Pengendalian fisik/mekanik dapat berupa : melakukan gropyokan yakni dengan menggali dan membakar lubang tikus. Menggunakan bubu pada persemaian yang telah dipagari plastik. Kegiatan gropyokan dilaksanakan pada fase bera, pengolahan tanah dan fase generatif, menggunakan bubu yang dikombinasikan dengan umpan gabah berkecambah dari stadia persemaian – 30 HST. Pengunaan bambu panjang 2 m yang diletakkan dipinggir pematang dari mulai primordia - panen untuk menjebak tikus, penggunaan komponen perangkap bubu yang terdiri atas perangkap multiple capture trap, pagar plastik dan tanaman perangkap, dan dipasang dalam periode yang agak lama di lapangan, penggunaan tanaman perangkap (IR64) yang ditanam lebih awal 15-21 hari dari pertanaman yang ada disekelilingnya, penggunaan perangkap sejuta bambu dengan spesipikasi panjang 2 m dan 1,5 m dengan diameter 10-12 cm, pada setiap ruasnya dibuat lubang yang akan digunakan tikus sebagai tempat bersembunyi dan istirahat, pengunaan letupan mercon yang diletakkan pada lubang aktif.

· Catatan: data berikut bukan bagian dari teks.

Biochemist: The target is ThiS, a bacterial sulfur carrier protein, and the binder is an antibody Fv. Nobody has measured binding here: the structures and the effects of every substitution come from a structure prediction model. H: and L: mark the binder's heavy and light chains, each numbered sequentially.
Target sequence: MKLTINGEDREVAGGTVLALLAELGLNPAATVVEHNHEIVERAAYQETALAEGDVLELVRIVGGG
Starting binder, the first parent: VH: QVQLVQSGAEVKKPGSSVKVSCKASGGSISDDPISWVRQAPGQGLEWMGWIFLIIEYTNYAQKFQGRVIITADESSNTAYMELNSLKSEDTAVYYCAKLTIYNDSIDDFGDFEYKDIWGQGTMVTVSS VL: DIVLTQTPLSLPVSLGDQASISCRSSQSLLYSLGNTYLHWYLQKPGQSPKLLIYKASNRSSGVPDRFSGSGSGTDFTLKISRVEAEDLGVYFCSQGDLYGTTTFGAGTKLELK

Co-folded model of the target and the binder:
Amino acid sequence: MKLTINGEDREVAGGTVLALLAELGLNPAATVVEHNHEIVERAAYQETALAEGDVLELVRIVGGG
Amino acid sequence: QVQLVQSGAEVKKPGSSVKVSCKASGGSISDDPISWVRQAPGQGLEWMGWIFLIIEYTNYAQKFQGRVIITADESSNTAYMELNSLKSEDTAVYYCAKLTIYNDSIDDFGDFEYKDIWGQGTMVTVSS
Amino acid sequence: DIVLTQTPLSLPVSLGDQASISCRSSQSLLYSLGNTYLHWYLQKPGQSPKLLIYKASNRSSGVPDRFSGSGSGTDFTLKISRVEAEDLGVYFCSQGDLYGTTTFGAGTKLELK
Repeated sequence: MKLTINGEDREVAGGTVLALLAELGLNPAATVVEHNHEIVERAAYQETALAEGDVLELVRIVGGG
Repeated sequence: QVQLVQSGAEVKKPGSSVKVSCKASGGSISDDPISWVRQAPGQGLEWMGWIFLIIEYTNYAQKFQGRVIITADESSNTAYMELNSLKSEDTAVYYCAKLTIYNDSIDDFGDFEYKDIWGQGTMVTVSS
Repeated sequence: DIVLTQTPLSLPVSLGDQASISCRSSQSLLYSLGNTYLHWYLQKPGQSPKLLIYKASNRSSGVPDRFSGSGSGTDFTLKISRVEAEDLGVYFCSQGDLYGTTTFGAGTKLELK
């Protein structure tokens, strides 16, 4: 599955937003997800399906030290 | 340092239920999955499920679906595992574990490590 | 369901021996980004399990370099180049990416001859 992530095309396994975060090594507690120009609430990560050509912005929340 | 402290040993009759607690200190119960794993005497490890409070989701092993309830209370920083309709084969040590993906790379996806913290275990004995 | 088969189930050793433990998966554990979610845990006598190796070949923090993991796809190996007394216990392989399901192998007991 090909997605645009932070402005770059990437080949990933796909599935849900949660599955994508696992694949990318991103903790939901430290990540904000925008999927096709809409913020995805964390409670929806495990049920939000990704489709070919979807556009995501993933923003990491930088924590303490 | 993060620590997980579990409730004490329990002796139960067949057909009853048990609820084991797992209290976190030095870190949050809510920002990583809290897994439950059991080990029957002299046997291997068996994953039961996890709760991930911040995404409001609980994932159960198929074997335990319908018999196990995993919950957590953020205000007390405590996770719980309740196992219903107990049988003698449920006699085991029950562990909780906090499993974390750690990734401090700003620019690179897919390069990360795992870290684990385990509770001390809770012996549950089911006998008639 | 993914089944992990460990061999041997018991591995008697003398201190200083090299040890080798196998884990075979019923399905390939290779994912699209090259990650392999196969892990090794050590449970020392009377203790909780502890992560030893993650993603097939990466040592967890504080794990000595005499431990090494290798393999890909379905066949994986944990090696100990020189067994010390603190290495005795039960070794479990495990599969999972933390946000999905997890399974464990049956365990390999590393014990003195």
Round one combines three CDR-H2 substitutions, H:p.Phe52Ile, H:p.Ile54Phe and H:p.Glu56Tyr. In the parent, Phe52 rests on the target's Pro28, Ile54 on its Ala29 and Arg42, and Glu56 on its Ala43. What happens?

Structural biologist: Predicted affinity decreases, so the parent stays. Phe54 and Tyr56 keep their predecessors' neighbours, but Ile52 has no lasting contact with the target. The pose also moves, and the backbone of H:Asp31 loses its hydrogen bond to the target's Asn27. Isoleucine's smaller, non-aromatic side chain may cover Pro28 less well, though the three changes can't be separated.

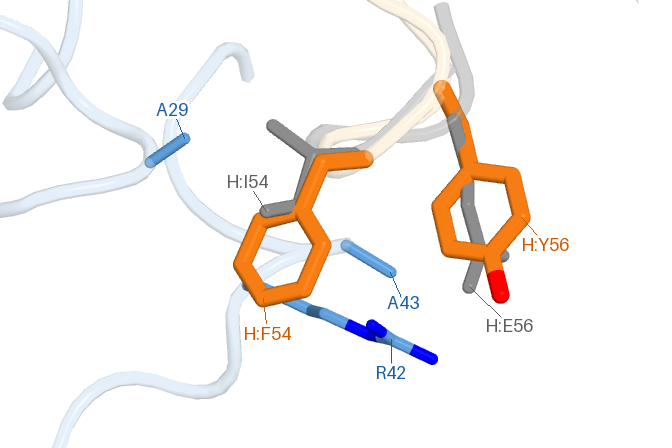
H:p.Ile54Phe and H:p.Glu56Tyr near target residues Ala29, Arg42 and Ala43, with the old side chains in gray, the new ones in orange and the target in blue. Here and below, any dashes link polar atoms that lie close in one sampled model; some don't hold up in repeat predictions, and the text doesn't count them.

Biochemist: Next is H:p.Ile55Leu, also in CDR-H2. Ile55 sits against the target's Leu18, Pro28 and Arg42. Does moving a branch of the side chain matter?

Pengendalian biologis dapat berupa : pengendalian populasi tikus secara biologis yaitu dengan penggunaan predator dan parasit. Predator tikus antara lain anjing, musang, burung hantu, burung elang dan ular. Penggunaan parasit (virus, bakteri, protozoa), sebagai contoh penggunaan Salmonella enteriditis, penggunaan predator anjing yang dilatih sejak umur 2 bulan dan dipandu oleh satu atau dua orang.  Sedangkan pengendalian kimiawi dapat berupa : penggunaan fumigasi (emposan), yaitu pembakaran belerang dengan jerami akan menghasilkan senyawa SO2 dan Co yang toxic terhadap tikus. Sebaliknya fumigasi dilakukan saat pengolahan tanah dan fase anakan. Tindakan emposan sebaiknya dilaksana-kan pada fase bera dan fase generatif, penggunaan umpan beracun (rodentisida), baik dari jenis akut maupun yang kronis (Tabel 1). Penggunaan umpan beracun sebaiknya dilaksanakan pada fase bera dan fase generatif, penggunaan brodifacum, yakni antikoagulan yang dapat membunuh 100% dengan satu kali pemberian, penggunaan umpan dengan komposisi beras 15%, ubi kayu 25%, telur 10%, ubu jalar 3%, kepiting 15%, kelapa 12%. Disamping cara tersebut di atas, pengendalian kimiawi dapat menggunakan rodentisida, baik yang sifat akut maupun anti koagulan.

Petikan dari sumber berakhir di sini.